Оставив в стороне ощутимую несправедливость и определенную неэффективность законопроекта, я хочу спросить: неужели в ваших законах недостаточно смертных казней? Неужели на уголовном кодексе так мало крови, что нужно пролить больше, чтобы люди вознеслись на небеса и свидетельствовали против вас?.. Это ли способ решения для голодающего и отчаявшегося народа?
Да, решила Палата лордов. Смерть путем повешения стала способом решения для голодающего и отчаявшегося народа. Законопроект был принят Парламентом как чрезвычайная мера. Однако нападения становились все масштабнее.

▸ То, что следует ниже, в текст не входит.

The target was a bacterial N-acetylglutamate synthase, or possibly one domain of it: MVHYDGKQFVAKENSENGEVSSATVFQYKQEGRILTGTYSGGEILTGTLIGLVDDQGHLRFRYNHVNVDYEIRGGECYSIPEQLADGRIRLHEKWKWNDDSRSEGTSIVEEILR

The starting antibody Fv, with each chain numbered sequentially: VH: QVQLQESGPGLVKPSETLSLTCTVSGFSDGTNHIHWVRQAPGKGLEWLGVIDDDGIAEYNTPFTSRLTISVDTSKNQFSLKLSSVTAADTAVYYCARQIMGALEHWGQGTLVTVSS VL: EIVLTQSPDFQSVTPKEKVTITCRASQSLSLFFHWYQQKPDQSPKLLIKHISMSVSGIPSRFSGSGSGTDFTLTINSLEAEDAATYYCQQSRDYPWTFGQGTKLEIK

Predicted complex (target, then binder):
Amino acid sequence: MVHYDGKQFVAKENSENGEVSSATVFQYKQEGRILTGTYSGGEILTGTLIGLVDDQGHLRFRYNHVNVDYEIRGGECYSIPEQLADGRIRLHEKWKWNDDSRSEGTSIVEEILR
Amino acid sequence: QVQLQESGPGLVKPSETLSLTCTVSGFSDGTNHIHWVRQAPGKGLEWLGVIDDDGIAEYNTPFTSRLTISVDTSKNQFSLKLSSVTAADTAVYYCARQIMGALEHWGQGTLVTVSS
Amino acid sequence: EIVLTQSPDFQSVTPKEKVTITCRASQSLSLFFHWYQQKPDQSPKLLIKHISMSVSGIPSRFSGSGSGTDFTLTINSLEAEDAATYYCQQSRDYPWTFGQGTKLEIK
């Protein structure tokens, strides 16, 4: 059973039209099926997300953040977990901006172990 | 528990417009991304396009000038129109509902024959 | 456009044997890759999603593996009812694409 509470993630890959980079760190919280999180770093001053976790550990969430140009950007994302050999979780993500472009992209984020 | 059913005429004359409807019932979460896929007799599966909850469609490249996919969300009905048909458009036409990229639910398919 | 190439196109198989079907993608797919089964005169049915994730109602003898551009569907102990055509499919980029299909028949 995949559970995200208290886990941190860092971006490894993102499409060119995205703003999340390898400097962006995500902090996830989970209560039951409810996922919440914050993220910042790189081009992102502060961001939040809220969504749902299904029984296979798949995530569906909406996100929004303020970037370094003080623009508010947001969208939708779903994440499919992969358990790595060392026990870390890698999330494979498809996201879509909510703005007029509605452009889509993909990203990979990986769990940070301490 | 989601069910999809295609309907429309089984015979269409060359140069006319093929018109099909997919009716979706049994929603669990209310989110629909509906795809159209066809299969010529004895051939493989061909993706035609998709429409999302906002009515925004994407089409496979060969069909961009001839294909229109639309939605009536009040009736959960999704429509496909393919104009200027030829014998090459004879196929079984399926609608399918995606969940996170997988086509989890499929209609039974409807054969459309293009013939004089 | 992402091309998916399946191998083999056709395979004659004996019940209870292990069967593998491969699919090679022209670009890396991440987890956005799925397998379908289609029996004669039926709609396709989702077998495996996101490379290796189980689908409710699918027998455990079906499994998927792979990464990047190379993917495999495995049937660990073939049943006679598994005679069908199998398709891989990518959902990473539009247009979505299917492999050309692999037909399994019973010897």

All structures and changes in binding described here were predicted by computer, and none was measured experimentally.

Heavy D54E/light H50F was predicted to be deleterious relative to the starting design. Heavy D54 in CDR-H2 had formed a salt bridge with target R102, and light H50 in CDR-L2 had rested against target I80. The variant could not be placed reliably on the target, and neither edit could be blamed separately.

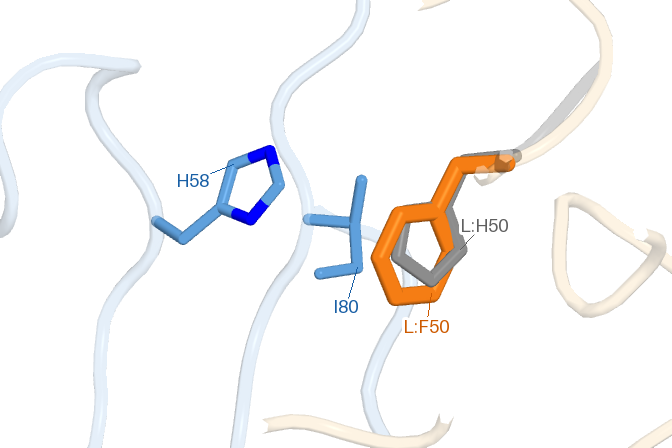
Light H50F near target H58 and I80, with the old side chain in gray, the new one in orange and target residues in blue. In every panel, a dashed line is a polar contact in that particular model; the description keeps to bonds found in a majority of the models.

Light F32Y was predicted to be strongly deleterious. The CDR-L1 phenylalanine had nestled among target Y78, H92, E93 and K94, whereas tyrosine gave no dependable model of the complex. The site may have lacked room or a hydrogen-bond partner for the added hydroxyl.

В ночь на 11 апреля около сотни луддитов собрались на поле вблизи городка Хаддерсфилд на севере Англии. Многие из них были стригальщиками – рабочими с тяжелыми ножницами, срезавшими лишние волокна и пух с шерстяной ткани. Эти люди собирались напасть на фабрику на окраине города. По дороге к ним присоединялись другие недовольные; в итоге их набралось около 150 человек. В качестве оружия они брали все, что могли найти, – пистолеты, молотки, топоры. У некоторых были только камни. Они не преследовали владельца фабрики Уильяма Картрайта. Они собирались уничтожить его станки, лишившие их работы.
Картрайт только начал использовать стригальные машины, заменявшие стригальщиков. За месяц до этого луддиты уничтожили вагон новых машин, направляющийся на фабрику Картрайта, и фабрикант был готов к прямой атаке.
Он стал спать на фабрике вместе с четырьмя солдатами и пятью рабочими. Солдаты размещались на верхнем этаже, где они могли прятаться за каменными укрытиями и стрелять по нападающим. Картрайт усилил дверь фабрики железными клепками и засовами. Он поставил бочку с серной кислотой на верх лестницы, чтобы вылить ее на атакующих, которые войдут через дверь. Ворота снаружи фабричного двора патрулировали два охранника.
Сразу после полуночи луддиты вступили на территорию фабрики. Они схватили охранников и прорвались через ворота, используя топоры. В помещении фабрики начала лаять собака. Картрайт проснулся и разбудил солдат, которые стали стрелять со второго этажа. Луддиты с молотками и топорами попытались сломать дверь, но у них ничего не вышло. Они отступали и снова нападали. Они выбили окна, но не тронули никого, кто был внутри. Два луддита были убиты солдатами.